Task instructions:
Copy every line below that has the word "SEKERLIREFRRELRKLKKILAEYGPEADEDEVNEIFKKLFRILAKLKGLEYEPDDENEESESDMYRTFLYMANQLERAIEEVANQ" in it.

Provided entries:
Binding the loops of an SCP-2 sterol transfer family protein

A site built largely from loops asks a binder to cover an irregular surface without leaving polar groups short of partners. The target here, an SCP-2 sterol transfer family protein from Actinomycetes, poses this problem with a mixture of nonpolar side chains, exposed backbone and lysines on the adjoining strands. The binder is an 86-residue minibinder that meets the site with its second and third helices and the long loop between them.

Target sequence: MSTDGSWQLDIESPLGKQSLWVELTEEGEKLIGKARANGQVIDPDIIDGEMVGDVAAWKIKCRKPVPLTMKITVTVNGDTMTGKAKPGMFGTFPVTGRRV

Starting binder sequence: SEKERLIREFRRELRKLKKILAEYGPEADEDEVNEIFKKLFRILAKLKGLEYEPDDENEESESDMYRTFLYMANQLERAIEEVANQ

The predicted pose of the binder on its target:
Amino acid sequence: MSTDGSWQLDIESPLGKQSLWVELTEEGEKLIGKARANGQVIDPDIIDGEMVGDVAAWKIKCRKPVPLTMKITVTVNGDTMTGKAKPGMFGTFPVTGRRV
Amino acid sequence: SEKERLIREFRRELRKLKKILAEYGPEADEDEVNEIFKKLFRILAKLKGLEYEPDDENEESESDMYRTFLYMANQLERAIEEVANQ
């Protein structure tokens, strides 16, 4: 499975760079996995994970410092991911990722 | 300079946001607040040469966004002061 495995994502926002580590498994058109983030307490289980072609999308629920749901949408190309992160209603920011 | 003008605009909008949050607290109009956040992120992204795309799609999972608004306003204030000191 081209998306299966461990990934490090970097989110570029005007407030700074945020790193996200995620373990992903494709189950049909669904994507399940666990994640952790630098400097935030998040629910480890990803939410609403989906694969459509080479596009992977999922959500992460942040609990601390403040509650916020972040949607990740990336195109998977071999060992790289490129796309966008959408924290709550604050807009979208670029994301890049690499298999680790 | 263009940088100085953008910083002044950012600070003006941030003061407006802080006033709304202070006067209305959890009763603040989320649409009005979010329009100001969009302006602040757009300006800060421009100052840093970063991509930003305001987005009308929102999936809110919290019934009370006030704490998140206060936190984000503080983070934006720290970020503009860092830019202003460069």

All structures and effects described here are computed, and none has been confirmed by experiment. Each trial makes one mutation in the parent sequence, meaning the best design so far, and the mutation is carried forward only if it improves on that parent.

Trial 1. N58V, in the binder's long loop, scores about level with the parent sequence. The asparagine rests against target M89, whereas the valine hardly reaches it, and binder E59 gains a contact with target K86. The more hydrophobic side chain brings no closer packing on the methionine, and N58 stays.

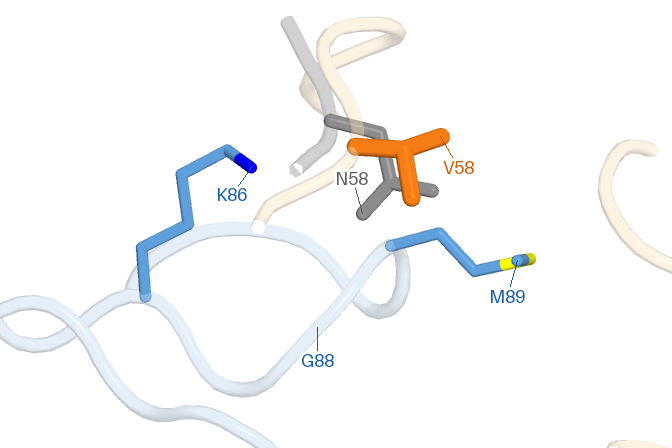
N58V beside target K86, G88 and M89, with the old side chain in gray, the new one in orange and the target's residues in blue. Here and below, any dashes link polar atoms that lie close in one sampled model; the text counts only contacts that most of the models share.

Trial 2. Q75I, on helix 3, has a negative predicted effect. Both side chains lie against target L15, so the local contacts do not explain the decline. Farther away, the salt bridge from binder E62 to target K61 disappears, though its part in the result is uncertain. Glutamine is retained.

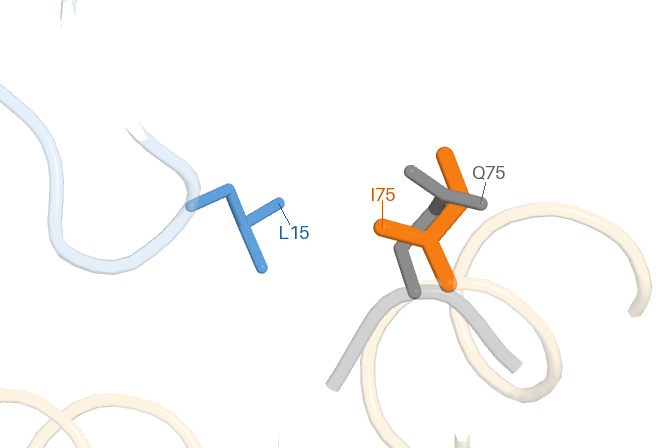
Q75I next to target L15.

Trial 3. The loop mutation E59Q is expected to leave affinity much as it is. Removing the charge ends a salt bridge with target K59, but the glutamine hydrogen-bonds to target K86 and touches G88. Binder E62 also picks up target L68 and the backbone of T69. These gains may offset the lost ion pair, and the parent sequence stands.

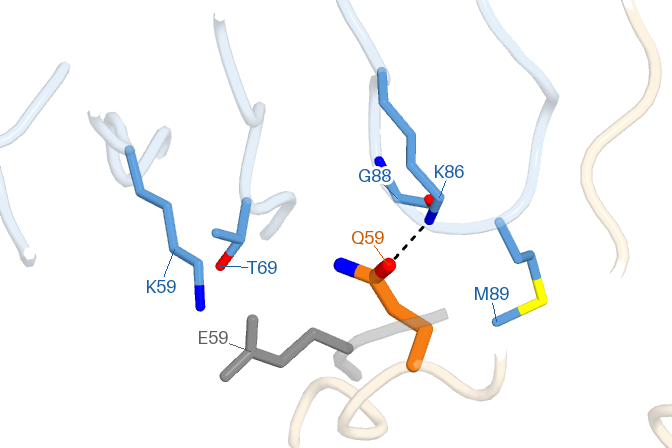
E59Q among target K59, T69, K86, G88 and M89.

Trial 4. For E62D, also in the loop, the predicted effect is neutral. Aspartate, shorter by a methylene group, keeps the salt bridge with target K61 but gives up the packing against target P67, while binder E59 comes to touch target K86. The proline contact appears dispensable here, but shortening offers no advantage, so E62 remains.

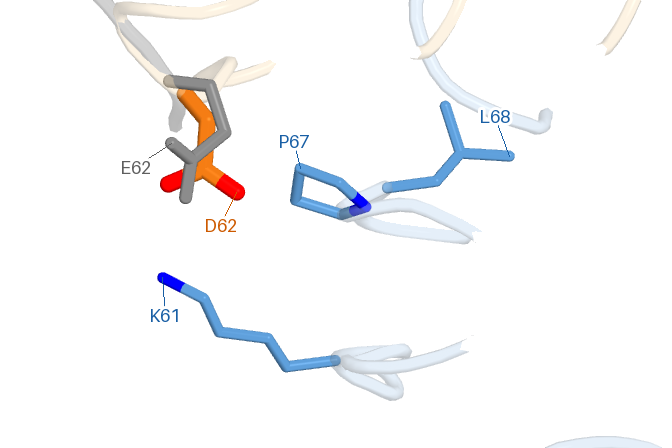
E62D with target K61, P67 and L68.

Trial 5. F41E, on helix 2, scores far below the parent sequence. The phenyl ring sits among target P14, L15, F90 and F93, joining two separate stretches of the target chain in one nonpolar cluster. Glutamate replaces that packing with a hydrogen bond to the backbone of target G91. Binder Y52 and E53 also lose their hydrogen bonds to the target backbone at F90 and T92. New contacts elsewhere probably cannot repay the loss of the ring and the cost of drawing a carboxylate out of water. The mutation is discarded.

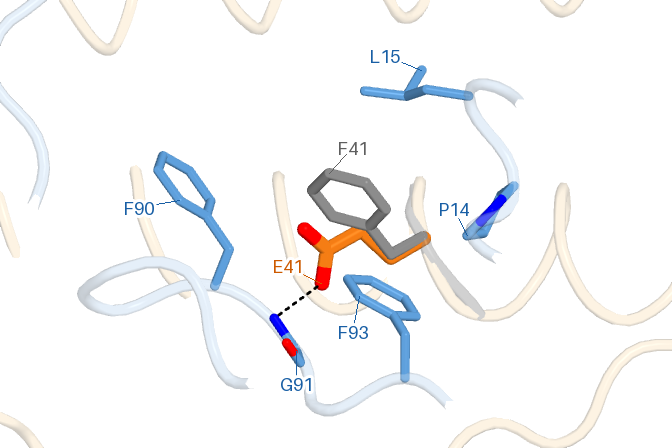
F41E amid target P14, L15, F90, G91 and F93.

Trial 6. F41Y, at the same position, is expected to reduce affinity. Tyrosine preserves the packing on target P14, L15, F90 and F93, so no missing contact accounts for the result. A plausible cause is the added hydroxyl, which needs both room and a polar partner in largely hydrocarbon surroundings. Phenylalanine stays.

==

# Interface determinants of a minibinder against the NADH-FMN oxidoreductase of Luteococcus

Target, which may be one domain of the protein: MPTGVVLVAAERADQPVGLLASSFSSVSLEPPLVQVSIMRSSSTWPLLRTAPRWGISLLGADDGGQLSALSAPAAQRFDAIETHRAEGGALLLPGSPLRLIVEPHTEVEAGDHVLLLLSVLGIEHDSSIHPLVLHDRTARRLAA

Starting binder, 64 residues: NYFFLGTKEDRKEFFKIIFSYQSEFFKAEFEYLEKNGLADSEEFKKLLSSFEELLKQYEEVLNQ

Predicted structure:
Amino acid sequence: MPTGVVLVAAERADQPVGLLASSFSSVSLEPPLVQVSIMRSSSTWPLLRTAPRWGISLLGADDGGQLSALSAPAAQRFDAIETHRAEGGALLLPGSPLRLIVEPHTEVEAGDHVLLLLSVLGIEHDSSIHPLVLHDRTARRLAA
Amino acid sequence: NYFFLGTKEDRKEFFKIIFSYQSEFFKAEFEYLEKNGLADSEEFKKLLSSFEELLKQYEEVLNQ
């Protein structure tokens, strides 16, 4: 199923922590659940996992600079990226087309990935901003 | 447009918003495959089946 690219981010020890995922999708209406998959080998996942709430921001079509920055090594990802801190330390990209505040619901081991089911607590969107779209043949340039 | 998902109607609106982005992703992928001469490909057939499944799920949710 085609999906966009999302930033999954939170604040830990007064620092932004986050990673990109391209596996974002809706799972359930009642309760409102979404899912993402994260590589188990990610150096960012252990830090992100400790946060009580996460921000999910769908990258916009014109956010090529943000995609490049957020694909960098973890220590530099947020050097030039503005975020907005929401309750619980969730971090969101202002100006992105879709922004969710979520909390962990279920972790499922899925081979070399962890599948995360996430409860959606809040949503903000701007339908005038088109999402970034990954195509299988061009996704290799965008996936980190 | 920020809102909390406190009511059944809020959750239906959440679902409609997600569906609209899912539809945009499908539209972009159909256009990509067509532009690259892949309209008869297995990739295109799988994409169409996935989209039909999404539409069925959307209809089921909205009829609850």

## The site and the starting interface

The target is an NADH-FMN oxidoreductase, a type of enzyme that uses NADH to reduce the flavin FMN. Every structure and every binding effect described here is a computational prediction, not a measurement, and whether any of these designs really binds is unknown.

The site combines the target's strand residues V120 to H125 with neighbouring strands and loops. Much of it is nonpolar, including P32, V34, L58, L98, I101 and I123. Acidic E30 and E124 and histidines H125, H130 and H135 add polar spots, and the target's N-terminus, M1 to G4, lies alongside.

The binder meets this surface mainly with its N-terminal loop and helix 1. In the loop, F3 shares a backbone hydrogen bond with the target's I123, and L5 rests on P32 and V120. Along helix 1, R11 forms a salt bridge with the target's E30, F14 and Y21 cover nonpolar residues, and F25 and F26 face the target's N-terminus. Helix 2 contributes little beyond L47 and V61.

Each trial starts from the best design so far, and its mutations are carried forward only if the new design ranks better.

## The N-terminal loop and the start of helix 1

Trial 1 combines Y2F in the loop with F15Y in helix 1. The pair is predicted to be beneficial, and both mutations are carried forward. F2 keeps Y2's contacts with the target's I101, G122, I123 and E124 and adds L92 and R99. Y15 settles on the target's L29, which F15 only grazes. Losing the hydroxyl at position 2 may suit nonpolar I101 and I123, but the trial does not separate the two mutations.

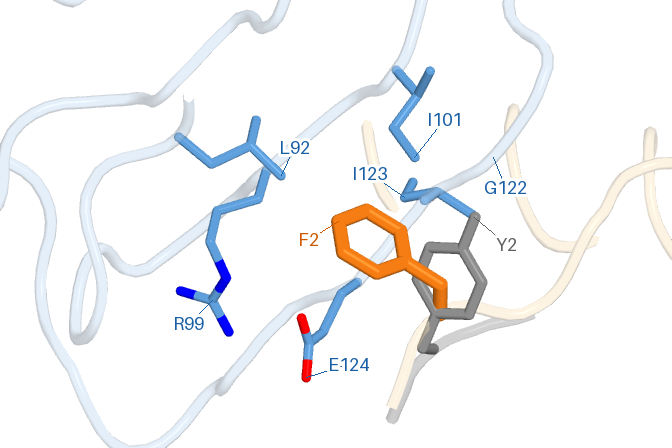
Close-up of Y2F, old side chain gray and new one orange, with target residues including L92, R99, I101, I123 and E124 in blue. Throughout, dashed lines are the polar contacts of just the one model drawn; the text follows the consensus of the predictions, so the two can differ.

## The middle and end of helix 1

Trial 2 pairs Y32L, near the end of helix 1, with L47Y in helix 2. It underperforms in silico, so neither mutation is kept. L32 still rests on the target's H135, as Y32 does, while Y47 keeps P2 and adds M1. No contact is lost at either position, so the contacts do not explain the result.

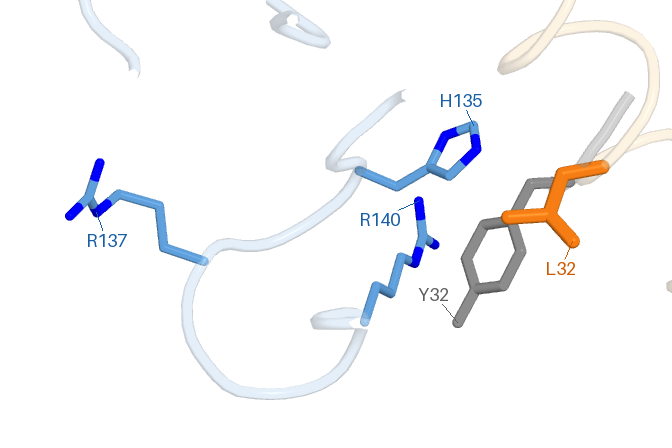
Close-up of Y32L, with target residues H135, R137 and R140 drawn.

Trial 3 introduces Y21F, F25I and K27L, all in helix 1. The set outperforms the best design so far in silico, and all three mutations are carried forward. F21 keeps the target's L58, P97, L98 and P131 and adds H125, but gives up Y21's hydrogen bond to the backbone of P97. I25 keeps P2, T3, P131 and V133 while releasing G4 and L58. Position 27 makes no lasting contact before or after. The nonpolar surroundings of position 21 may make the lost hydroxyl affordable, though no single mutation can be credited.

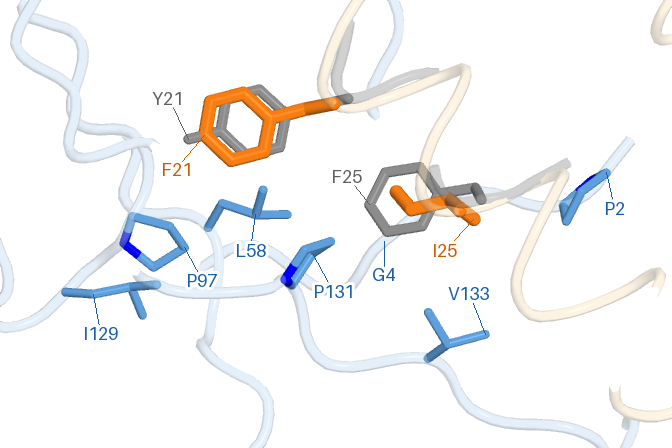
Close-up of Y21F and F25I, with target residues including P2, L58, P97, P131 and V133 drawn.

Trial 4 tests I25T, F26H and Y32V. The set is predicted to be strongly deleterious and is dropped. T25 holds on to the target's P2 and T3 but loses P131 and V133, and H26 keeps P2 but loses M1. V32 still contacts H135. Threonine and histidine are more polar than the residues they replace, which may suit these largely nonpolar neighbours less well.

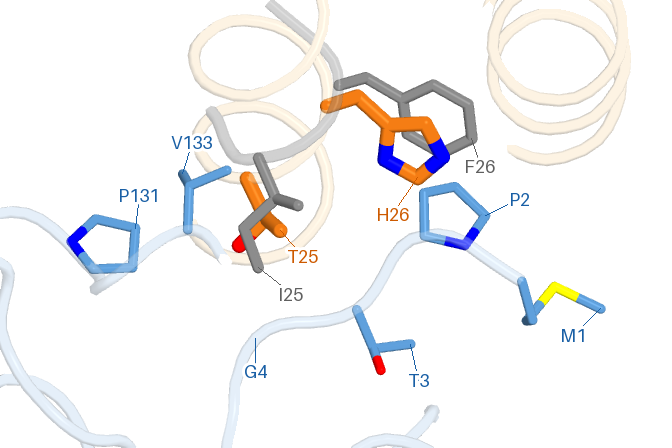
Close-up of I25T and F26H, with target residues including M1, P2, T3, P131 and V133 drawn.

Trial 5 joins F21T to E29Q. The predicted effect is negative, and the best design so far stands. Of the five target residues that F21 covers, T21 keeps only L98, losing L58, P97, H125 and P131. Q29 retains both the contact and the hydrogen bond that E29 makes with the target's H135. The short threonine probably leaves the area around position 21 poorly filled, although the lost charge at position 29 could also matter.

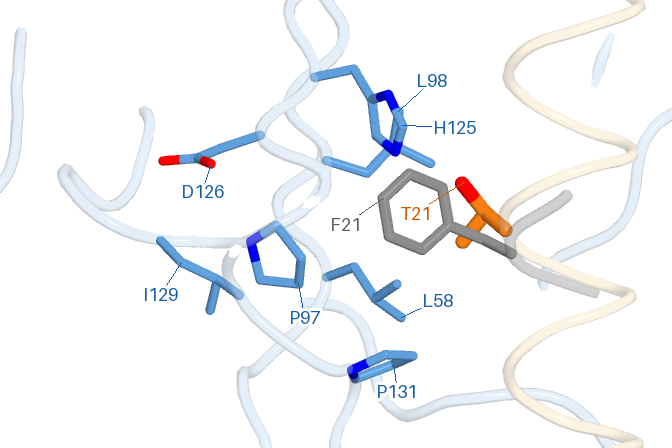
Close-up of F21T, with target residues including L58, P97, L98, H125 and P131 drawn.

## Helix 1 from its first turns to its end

Response below:
Starting binder sequence: SEKERLIREFRRELRKLKKILAEYGPEADEDEVNEIFKKLFRILAKLKGLEYEPDDENEESESDMYRTFLYMANQLERAIEEVANQ
Amino acid sequence: SEKERLIREFRRELRKLKKILAEYGPEADEDEVNEIFKKLFRILAKLKGLEYEPDDENEESESDMYRTFLYMANQLERAIEEVANQ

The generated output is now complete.